Overall, efforts to develop new diagnostics for Lyme disease are still at the basic research stage, NIAID’s Ilias says. “We are not sure what the ultimate product will look like.” It could be several more years before the U.S. Food & Drug Administration approves any new Lyme tests.

FDA did, however, in July grant Ceres Nanosciences, a Virginia-based company focused on developing diagnostics using nanotechnology, breakthrough device designation for its point-of-care Nanotrap Lyme Antigen Test System. That designation is intended to reduce the time and cost from development to FDA approval.

Ceres received funding from the Bill & Melinda Gates Foundation to help with commercialization of the test, which is designed for use in a clinic or doctor’s office. The test involves proprietary nanoparticles that bind to the outer surface protein A (OspA) antigen expressed on the surface of B. burgdorferi. The team reported in 2015 that it found OspA in the urine of 151 people suspected to have early-stage or recurrent Lyme disease (J. Transl. Med.,DOI: 10.1186/s12967-015-0701-z). The researchers did not find any of the protein in the urine of 117 healthy controls.

GLA, the organization Wright now works for, is also supporting efforts to get improved diagnostics for Lyme disease into clinical practice. Last year, the group partnered with New York-based biotech company Ionica Sciences to accelerate the development of a test for Lyme disease called IonLyme.

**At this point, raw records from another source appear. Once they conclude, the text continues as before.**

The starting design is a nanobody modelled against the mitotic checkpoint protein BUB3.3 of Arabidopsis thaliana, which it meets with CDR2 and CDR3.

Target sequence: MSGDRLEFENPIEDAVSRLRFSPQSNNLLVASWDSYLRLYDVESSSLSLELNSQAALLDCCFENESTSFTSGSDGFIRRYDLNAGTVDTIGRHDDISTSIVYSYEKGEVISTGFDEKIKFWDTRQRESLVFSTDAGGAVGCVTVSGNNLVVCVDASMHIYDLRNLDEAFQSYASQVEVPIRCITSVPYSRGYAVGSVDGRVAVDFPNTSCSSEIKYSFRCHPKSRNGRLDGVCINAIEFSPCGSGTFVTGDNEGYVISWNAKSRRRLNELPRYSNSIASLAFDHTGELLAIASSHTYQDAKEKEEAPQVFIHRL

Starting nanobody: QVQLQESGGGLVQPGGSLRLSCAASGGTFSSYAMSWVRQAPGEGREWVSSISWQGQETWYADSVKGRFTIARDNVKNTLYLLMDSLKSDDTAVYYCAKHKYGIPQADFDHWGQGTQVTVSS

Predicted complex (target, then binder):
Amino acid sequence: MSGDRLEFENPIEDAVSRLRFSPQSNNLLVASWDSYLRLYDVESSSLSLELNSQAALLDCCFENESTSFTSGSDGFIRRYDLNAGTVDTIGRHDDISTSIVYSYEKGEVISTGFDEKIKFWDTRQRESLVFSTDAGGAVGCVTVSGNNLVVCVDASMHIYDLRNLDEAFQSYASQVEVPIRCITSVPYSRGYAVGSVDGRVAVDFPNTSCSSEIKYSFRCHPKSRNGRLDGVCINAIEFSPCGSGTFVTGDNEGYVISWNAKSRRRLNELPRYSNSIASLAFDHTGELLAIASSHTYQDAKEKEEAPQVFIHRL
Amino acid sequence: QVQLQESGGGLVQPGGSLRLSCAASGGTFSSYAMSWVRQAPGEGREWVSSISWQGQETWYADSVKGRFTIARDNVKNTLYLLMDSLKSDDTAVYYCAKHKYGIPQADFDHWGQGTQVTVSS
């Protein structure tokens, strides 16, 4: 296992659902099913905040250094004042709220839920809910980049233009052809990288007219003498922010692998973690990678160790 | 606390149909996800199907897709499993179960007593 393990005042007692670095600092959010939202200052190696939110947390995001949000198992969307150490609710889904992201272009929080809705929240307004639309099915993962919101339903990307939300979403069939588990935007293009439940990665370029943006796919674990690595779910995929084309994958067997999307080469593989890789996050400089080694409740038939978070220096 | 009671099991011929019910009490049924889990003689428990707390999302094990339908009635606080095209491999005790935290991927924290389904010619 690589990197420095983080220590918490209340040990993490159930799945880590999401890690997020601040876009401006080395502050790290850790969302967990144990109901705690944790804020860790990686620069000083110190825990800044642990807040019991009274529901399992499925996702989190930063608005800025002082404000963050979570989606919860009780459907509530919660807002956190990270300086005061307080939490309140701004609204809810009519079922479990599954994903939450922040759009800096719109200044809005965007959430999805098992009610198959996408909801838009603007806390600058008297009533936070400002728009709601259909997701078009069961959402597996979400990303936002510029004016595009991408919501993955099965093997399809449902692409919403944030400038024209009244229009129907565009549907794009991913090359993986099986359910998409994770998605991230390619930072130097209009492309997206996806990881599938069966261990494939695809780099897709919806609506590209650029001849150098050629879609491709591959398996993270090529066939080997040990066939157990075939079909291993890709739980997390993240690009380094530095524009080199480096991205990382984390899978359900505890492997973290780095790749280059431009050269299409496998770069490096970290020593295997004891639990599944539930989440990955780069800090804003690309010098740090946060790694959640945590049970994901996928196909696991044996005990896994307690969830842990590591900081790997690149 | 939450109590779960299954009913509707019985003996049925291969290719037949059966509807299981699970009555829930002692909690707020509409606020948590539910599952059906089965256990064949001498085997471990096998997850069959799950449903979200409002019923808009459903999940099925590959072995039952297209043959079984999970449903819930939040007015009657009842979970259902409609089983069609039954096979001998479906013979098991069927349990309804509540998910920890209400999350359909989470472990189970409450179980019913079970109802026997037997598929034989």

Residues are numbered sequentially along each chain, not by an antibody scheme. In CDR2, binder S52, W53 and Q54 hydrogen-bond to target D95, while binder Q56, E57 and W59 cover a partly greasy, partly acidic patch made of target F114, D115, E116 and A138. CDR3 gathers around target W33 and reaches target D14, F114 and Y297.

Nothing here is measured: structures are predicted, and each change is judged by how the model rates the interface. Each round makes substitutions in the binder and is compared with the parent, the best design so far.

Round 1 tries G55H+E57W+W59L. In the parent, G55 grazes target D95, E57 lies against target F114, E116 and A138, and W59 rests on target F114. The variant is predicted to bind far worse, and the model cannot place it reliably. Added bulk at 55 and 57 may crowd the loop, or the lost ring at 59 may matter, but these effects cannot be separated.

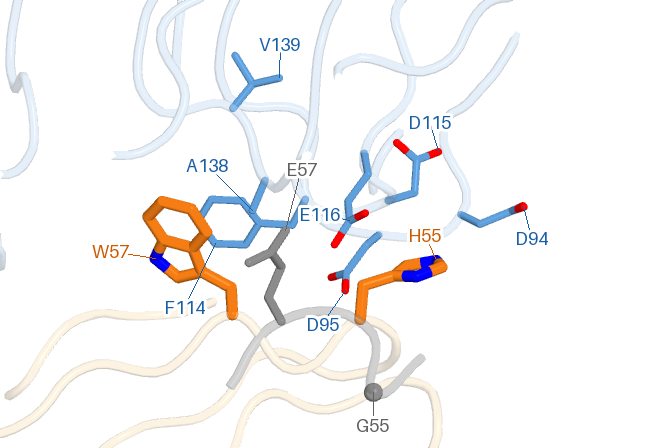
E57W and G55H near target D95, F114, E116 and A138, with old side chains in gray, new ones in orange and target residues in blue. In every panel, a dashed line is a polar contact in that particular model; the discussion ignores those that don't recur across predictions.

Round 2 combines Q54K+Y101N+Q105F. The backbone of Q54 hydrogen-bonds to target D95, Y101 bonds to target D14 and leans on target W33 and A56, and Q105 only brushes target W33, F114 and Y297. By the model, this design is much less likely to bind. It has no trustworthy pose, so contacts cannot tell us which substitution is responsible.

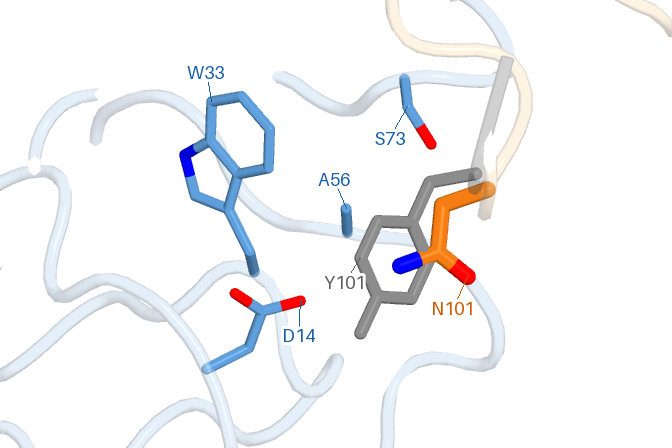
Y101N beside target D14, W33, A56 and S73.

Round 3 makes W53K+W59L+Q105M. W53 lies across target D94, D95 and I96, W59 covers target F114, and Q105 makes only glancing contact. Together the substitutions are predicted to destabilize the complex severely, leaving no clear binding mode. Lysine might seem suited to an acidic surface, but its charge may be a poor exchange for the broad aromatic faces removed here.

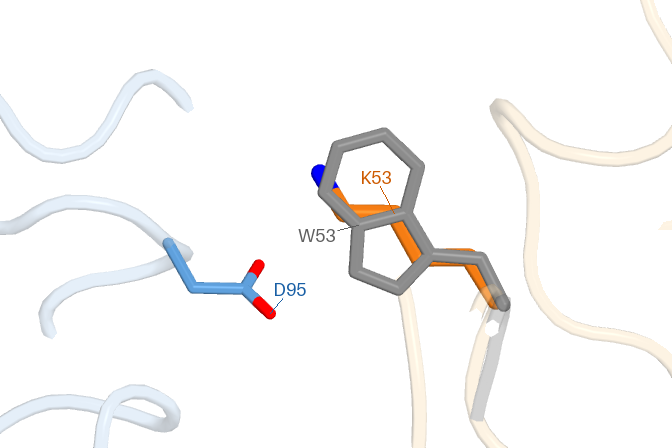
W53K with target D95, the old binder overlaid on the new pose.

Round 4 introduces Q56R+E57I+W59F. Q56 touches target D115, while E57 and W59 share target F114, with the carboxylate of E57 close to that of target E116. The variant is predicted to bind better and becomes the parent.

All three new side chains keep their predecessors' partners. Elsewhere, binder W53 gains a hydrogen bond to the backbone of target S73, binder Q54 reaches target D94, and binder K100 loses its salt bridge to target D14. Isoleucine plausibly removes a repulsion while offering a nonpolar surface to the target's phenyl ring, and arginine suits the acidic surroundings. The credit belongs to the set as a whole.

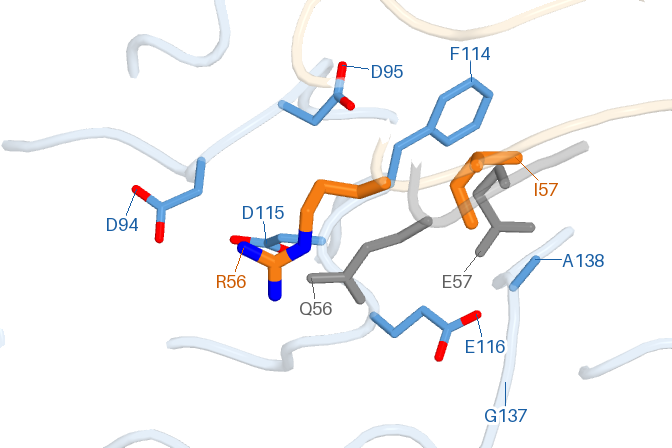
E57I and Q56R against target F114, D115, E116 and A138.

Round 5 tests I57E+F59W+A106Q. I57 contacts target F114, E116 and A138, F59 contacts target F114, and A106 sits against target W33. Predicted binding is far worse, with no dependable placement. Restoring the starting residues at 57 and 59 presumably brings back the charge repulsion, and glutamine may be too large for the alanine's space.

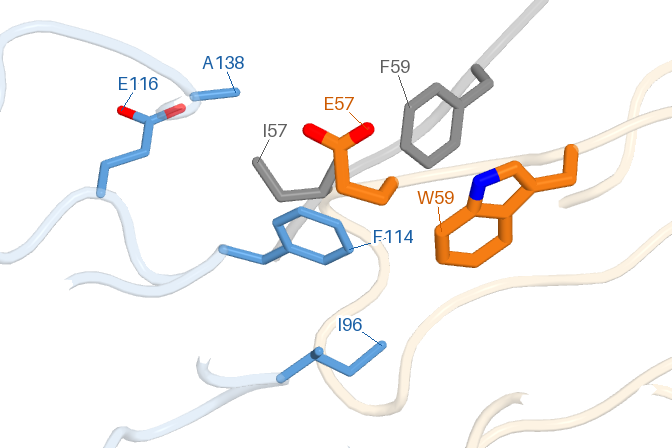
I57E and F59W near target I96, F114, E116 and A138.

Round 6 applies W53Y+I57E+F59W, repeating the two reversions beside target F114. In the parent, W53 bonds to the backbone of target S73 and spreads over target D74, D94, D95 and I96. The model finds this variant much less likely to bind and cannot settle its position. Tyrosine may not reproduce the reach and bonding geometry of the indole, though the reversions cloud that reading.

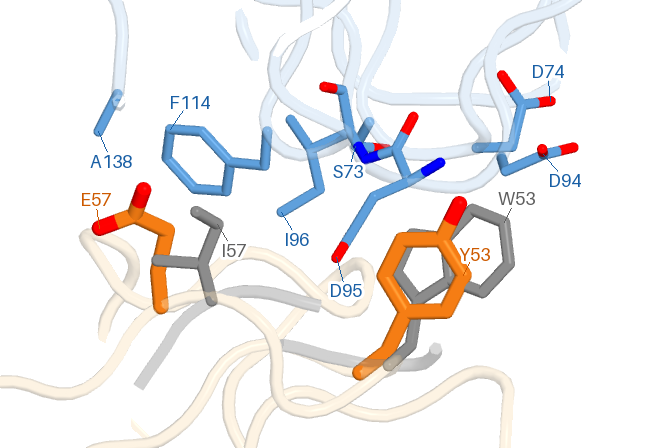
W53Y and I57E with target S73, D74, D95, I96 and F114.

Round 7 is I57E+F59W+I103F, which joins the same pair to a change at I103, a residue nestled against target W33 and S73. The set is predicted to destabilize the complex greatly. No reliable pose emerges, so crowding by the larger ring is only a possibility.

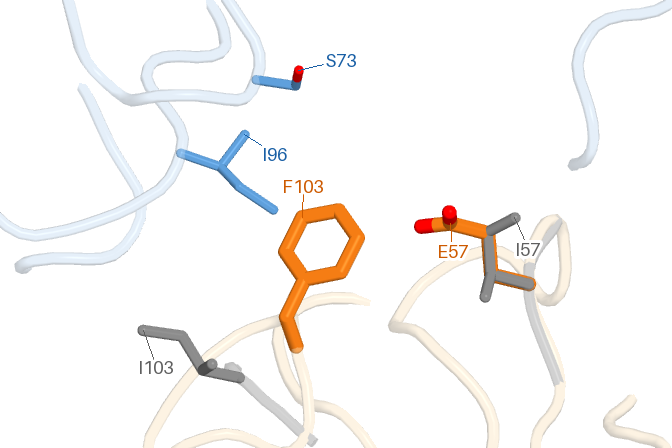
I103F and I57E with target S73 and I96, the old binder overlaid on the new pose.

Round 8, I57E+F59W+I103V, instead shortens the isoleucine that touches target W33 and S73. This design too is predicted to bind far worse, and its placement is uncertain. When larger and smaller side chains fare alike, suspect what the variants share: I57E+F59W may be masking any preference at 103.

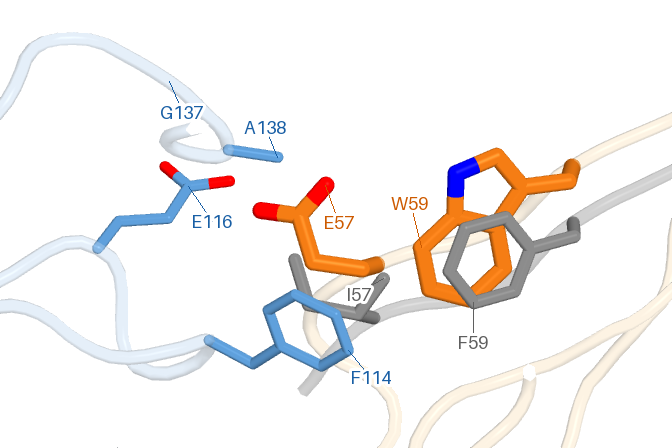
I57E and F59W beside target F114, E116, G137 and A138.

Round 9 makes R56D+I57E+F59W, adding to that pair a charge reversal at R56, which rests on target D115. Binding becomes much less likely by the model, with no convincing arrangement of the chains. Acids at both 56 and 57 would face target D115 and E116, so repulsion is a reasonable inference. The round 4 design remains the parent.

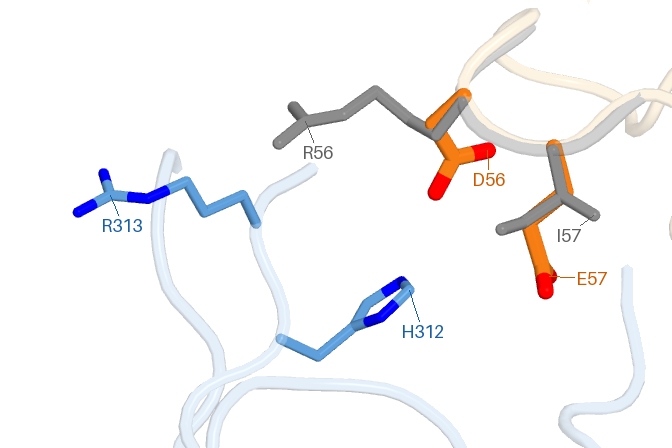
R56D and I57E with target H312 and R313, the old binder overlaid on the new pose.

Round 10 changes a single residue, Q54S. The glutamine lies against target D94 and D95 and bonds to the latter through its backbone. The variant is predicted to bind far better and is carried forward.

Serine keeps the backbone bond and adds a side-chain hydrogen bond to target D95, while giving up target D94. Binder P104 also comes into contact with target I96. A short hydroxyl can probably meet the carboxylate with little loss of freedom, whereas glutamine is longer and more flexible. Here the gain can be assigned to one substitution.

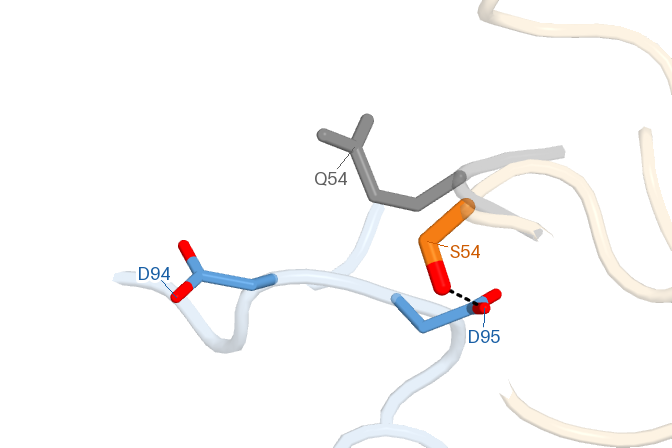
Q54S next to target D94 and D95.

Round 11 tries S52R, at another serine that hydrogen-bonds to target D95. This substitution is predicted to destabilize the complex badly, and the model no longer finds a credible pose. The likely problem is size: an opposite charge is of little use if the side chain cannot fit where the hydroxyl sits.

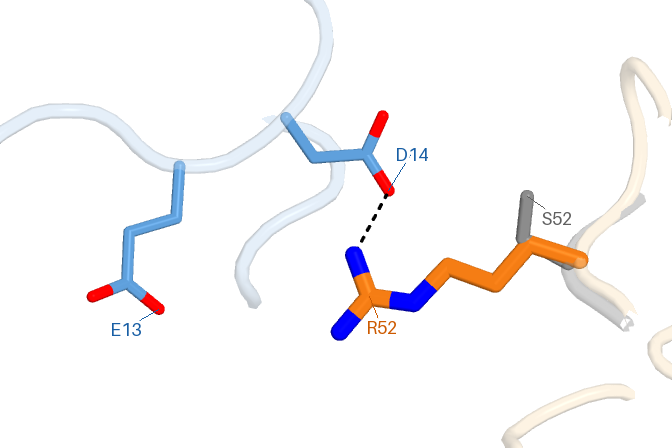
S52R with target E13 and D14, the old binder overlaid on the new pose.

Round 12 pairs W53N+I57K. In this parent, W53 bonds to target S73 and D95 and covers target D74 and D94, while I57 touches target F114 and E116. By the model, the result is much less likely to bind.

The test detects the presence of B. burgdorferi proteins via surface-enhanced Raman scattering spectroscopy. It allows earlier detection of Lyme disease than the current standard antibody-based tests and can be rapidly modified to detect other tick-borne diseases.

“Without the support of GLA, IonLyme would have remained a good idea on a whiteboard,” Omar Green, CEO of Ionica, said in a statement when the partnership with GLA was announced last year. Private funding “is more important than ever,” says Rona Cherry, public relations liaison for GLA. Government funding is extremely limited, she says. NIH spends less money on Lyme disease than West Nile virus and other diseases with fewer numbers of people affected, Cherry adds.

In fact, when adjusted for inflation, NIH funding for Lyme disease research has been decreasing over the past decade even as the number of tick-borne infections has increased. To date, GLA has provided $10 million in support of Lyme disease research.

It remains to be seen whether any new tests for Lyme disease will make it into doctors’ offices. Wright hopes that eventually an over-the-counter test for Lyme disease will be sold directly to consumers. People will be able to take the test at home and contact their doctor if they are positive, she predicts.

Because of her health struggles, Wright did not go to law school. “I thought I would be too sick,” she says. “There is something in the Lyme community called flare fear. I was always worried that if I was under copious amounts of stress that it would trigger it.”